In this case, the depth of the channels depends on the thickness of the sheet used. In a top view therefore a sheet would likewise correspond to the depiction in Fig. 2a.

Fig. 2b shows the second element 3 of the microbial membrane reactor 1 in the cross-section along the line A-B in Fig. 2a. The appropriate channels 12,18 are excavated in the inside surface 5 of the first element 3, for example by etching or another material-removing technique. The connection points and end points of the channels are connected to the corresponding bored passages 13,14,19,20 which lead to the upper side 24 of the second element. These bored passages serve as connection elements for connection of the external liquid flow.

Fig. 3 shows a cross-section through the microbial membrane reactor 1 with diagrammatically depicted membranes along the line A-B in Fig. 2a. A microbial membrane 25 which contains the microorganisms is applied to the first or lower element 1 of the reactor.
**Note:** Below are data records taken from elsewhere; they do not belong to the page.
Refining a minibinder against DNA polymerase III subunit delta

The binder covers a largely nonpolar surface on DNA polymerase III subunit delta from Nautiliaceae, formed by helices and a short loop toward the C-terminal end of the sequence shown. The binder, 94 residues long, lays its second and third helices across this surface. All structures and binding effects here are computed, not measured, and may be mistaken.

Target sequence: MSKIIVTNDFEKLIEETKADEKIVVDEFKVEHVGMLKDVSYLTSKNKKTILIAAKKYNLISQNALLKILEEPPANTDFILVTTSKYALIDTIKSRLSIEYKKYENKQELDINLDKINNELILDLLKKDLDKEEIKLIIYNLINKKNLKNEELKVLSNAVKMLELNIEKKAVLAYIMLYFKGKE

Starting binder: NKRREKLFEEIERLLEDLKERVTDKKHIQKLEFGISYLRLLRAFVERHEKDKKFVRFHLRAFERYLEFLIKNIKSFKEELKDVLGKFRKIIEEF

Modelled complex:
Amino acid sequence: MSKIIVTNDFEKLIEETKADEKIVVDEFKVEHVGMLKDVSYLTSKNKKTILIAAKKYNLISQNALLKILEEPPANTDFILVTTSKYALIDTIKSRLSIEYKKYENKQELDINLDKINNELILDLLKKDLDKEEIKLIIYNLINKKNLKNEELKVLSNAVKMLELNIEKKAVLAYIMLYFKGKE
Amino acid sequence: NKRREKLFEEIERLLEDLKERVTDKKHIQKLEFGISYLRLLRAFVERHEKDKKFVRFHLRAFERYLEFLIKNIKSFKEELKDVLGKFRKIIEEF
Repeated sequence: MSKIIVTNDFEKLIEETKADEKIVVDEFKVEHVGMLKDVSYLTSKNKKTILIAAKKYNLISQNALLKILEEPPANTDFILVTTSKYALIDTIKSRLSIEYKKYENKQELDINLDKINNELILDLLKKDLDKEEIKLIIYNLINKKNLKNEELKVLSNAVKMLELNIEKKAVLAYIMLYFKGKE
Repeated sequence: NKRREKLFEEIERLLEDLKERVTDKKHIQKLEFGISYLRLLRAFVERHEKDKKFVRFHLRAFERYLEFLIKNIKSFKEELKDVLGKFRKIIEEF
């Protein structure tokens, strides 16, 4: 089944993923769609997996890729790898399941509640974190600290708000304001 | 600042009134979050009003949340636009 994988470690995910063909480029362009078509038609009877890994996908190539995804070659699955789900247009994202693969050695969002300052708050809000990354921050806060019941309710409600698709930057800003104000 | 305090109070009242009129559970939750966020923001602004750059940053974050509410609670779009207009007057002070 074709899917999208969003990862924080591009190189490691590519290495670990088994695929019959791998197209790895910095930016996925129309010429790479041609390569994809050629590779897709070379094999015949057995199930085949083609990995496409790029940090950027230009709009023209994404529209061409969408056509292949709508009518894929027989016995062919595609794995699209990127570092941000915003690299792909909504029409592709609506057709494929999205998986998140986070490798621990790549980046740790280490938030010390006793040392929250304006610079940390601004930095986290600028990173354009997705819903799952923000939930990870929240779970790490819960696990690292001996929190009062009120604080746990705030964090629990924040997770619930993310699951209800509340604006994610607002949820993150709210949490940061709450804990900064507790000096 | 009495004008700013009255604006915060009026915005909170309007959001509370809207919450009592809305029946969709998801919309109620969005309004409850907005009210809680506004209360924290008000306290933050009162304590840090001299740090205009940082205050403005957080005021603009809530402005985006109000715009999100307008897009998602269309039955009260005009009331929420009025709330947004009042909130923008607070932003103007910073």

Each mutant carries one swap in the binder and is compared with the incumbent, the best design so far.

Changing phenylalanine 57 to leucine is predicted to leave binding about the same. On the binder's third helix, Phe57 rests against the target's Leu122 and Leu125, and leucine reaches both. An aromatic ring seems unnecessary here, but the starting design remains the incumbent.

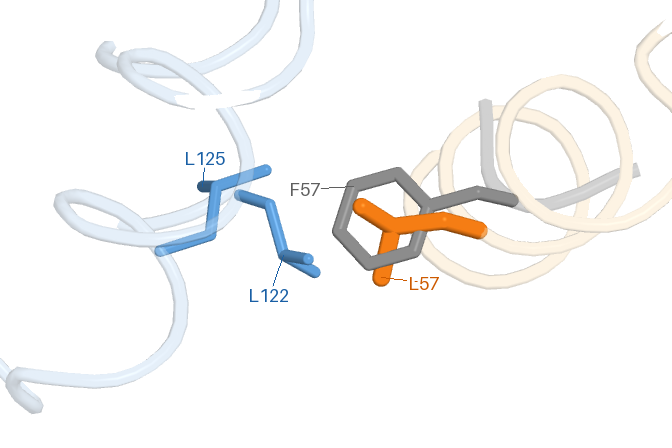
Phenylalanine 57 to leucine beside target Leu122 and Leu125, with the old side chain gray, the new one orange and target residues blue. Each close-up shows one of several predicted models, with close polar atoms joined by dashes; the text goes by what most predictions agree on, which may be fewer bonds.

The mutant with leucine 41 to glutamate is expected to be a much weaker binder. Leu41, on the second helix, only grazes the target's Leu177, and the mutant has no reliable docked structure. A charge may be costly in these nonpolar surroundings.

The membrane 25 can be formed, for example, by a conventional filter paper. The sterile membrane 26 which is impervious to microorganisms is arranged above this microbial membrane 25 and keeps the microorganisms away from the flow channels 12,18 of the second or upper element 3.

The upper and lower element 2,3 are pressed together by screws inserted along the depicted passage hole 8, so that the gap 6 depicted in Fig. 3 is, of course, absent from a reactor 1 ready for use.